Russian media reported on April 12 that Uzbekistan is choosing Chinese fighters, including the JF-17 Block III, to replace its aging Soviet fleet.

In recent days, multiple foreign and Russian media outlets have reported that China has approved the sale of advanced fighter jets to Uzbekistan, marking a deepening of military cooperation between the two countries.

According to regional defense media citing sources close to the Uzbek Defense Ministry, the deal may include advanced aircraft such as the JF-17 Block III, J-10C, or even the fifth-generation J-35, but the specific models have not been officially confirmed.

Meanwhile, Uzbekistan has been steadily integrating Chinese air defense systems, including the HQ-9B, FM-90, and KS-1C, which is part of a broader effort to shed its outdated Soviet-era arsenal.

This development, which occurred just days ago, highlights Uzbekistan's strategic shift, as this country has historically been closely linked to Russian military hardware, while also raising questions about changes in the balance of power in Central Asia. For a region long caught between world powers, this deal could mark a new chapter, not only for Uzbekistan's air force but also for China's ambition as a global arms supplier.

The Uzbek Air Force has long relied heavily on Soviet-designed aircraft such as the Su-27 and MiG-29, both of which are nearing the end of their service lives. These fourth-generation fighters, introduced in the 1980s, were once state-of-the-art but now struggle to match the capabilities of modern platforms.
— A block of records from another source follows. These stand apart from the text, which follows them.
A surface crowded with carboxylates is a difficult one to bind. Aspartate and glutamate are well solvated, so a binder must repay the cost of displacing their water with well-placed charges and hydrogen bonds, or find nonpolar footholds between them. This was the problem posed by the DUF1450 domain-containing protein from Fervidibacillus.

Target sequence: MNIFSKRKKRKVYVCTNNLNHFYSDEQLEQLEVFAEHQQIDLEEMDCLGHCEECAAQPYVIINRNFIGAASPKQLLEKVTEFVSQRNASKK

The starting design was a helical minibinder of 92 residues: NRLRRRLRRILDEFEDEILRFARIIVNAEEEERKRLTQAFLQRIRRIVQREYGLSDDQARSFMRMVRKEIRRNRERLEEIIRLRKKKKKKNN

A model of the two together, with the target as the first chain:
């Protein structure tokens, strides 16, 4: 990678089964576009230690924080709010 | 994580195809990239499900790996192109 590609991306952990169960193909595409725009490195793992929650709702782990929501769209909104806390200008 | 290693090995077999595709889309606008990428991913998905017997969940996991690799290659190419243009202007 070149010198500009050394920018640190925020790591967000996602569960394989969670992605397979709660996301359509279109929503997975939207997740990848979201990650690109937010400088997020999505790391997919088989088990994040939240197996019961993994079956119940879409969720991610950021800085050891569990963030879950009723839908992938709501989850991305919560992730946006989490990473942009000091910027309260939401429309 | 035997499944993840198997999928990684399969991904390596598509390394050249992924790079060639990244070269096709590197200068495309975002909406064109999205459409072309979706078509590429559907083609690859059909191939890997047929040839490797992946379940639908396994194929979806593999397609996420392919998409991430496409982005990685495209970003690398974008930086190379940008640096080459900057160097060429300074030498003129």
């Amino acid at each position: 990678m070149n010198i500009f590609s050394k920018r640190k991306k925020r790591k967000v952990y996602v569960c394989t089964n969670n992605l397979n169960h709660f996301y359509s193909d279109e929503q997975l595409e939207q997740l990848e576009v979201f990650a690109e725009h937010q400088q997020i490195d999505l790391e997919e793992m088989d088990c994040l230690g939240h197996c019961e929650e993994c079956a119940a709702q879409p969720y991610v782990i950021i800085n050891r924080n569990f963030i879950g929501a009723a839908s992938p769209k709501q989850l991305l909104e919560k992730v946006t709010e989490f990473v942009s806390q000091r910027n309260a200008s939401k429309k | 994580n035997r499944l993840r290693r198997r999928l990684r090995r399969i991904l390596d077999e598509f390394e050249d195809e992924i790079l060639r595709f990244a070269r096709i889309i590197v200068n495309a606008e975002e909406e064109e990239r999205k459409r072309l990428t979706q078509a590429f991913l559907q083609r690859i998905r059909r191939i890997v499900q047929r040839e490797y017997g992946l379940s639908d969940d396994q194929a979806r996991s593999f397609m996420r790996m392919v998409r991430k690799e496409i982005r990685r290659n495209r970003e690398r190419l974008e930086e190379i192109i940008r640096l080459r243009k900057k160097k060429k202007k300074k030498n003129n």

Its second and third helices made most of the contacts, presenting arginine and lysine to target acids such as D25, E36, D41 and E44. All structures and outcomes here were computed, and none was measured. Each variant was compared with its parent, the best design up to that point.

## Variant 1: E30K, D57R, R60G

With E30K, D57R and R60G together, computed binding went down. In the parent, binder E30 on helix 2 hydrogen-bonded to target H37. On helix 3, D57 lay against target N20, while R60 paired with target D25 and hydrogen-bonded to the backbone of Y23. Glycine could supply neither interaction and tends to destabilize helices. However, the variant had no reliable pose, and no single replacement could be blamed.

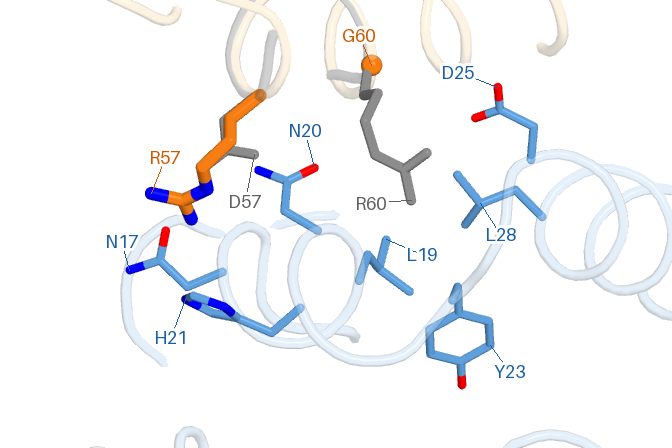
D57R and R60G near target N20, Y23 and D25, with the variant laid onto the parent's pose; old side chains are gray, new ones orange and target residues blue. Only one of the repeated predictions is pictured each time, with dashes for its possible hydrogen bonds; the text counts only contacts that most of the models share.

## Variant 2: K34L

For years, Uzbekistan's need for replacements has been evident. Early reports suggested interest in Russia's Su-30SM or France's Rafale. However, the shift towards China reflects a pragmatic choice driven by cost, availability, and shifting geopolitical realities.
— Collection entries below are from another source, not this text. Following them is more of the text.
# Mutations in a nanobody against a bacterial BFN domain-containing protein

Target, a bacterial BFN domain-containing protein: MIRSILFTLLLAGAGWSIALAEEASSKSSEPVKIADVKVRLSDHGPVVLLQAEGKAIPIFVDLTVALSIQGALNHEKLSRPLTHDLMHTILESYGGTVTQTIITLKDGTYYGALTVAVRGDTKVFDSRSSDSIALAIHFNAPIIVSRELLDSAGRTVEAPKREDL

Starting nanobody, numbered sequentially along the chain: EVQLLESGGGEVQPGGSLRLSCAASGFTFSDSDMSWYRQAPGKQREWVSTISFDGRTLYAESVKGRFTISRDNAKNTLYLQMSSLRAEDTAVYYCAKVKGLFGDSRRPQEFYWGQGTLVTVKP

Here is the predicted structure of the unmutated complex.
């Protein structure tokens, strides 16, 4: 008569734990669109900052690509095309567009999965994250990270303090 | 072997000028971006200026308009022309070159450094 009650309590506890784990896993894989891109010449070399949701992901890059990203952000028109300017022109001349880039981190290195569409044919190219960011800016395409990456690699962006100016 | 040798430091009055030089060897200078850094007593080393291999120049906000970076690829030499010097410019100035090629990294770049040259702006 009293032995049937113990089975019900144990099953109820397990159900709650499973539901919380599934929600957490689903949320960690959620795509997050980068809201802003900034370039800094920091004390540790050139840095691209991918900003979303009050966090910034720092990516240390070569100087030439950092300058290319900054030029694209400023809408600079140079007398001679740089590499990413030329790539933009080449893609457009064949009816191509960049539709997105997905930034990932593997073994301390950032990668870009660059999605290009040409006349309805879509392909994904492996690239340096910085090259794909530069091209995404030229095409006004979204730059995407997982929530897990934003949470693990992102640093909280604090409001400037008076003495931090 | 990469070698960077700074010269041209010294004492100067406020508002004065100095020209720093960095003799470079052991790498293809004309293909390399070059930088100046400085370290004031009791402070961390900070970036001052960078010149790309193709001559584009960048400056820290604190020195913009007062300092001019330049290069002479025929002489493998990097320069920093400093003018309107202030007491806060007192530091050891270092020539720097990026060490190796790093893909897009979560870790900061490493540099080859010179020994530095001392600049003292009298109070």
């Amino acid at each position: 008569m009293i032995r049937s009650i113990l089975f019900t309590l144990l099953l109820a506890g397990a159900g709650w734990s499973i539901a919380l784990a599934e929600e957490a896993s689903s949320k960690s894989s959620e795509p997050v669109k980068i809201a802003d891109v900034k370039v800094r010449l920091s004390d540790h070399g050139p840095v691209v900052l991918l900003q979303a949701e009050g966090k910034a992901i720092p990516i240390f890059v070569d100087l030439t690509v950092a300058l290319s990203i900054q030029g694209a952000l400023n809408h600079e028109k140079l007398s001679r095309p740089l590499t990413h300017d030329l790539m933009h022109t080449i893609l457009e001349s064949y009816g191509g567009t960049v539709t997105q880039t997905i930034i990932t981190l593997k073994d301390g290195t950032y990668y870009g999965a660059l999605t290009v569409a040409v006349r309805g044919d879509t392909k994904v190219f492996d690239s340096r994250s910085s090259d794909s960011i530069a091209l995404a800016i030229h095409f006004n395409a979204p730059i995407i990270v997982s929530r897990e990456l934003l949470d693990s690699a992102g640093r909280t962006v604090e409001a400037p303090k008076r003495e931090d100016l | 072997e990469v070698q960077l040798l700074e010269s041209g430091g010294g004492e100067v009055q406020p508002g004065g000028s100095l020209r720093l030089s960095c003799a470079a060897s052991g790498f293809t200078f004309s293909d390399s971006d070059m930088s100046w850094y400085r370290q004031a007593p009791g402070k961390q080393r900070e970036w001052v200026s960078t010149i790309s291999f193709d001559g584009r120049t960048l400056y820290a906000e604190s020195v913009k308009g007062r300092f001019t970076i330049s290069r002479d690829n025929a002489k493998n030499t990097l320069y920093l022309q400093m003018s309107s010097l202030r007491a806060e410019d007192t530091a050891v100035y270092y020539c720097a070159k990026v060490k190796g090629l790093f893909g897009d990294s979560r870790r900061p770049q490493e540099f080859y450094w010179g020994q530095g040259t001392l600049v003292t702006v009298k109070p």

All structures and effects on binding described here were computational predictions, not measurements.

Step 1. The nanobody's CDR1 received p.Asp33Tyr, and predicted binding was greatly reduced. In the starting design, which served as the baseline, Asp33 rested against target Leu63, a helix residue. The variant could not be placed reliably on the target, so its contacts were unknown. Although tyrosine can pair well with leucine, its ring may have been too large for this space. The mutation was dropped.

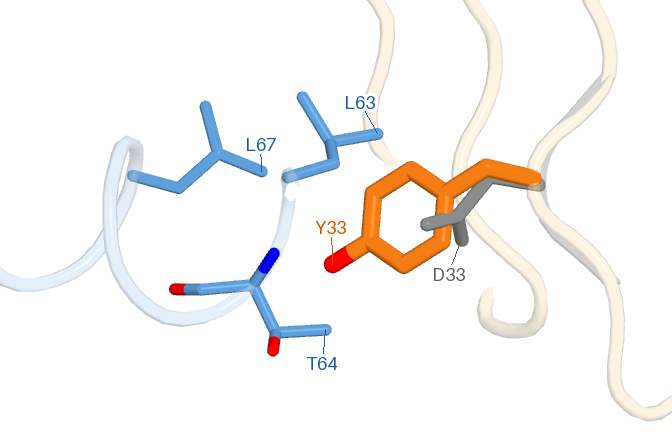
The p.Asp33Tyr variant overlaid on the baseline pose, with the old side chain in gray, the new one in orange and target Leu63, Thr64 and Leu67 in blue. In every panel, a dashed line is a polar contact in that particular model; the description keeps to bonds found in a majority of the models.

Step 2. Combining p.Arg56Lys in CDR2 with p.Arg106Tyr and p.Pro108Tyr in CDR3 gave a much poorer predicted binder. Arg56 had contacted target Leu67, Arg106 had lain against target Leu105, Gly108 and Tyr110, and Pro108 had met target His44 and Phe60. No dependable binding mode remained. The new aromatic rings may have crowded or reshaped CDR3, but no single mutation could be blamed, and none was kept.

One of the aircraft under consideration is the JF-17 Block III, a lightweight single-engine multirole fighter jointly developed by China and Pakistan. Its unit price is approximately $30 million, making it an affordable option compared to Western or Russian alternatives, which often exceed $80 million.

The JF-17 uses the Klimov RD-93 engine, reaching speeds up to Mach 1.6 with a payload capacity of up to 4,000 kilograms, including air-to-air missiles like the PL-12 and precision-guided munitions. Its KLJ-7A radar has a detection range of about 170 kilometers, enabling beyond-visual-range operations, a crucial function in modern aerial combat.

The Block III variant, introduced in the early 2020s, includes enhanced features such as active electronically scanned array (AESA) radar and improved electronic warfare systems, making it competitive with older Western aircraft like the F-16 Block 50. For Uzbekistan, the JF-17 offers affordability and versatility, though its reliance on China's supply chain raises long-term logistical concerns.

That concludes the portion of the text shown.